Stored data

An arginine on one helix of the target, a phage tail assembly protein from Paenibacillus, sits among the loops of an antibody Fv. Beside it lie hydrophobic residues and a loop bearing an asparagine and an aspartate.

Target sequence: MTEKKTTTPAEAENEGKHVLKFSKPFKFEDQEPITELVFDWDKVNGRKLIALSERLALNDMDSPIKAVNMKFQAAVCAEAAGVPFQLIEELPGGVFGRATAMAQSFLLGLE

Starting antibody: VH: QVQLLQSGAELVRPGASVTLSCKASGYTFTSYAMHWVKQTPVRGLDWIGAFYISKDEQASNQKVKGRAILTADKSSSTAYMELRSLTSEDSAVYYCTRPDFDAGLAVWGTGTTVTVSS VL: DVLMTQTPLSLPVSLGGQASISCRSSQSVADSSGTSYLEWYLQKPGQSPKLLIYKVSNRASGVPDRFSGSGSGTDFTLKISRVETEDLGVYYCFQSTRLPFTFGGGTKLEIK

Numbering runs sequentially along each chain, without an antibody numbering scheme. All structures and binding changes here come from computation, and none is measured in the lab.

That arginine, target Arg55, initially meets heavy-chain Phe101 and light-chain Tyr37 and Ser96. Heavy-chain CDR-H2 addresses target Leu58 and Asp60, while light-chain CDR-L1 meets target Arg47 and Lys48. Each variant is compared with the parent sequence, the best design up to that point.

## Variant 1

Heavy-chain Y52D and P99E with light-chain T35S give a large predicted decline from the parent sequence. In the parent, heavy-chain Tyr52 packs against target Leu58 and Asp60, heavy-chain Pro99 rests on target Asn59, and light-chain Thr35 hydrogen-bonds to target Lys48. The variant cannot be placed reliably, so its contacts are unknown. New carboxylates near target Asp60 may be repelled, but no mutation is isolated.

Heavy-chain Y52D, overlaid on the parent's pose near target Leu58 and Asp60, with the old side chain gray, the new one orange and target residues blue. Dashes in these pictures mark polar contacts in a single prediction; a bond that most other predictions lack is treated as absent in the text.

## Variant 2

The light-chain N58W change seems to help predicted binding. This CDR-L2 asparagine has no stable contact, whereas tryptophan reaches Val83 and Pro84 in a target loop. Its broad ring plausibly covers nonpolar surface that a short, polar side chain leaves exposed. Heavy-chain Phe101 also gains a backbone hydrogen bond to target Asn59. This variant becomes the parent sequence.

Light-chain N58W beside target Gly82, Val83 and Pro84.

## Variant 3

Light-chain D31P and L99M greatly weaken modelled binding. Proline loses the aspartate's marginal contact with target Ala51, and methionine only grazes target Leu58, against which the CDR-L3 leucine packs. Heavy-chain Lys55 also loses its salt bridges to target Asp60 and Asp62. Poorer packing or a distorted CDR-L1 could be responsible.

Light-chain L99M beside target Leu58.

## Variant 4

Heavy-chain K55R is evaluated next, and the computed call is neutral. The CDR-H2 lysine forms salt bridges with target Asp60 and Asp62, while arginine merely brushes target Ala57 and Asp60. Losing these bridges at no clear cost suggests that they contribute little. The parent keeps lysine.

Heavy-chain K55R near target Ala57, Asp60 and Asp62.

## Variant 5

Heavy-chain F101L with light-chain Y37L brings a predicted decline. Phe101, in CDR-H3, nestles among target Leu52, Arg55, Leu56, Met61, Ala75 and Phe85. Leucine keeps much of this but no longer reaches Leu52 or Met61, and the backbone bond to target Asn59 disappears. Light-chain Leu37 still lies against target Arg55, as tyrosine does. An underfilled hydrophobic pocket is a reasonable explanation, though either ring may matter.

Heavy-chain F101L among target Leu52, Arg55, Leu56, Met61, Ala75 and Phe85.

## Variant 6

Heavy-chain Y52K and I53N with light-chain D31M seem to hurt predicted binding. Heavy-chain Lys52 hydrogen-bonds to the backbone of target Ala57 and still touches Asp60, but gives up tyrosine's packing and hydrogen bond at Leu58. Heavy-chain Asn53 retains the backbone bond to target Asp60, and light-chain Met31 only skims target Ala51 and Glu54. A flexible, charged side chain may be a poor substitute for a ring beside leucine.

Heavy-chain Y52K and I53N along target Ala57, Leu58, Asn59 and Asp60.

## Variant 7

#### Problem description:
All lines of the data that hold "along" need to be copied.

#### Written solution:
Numbering runs sequentially along each chain, without an antibody numbering scheme. All structures and binding changes here come from computation, and none is measured in the lab.
Heavy-chain Y52K and I53N along target Ala57, Leu58, Asn59 and Asp60.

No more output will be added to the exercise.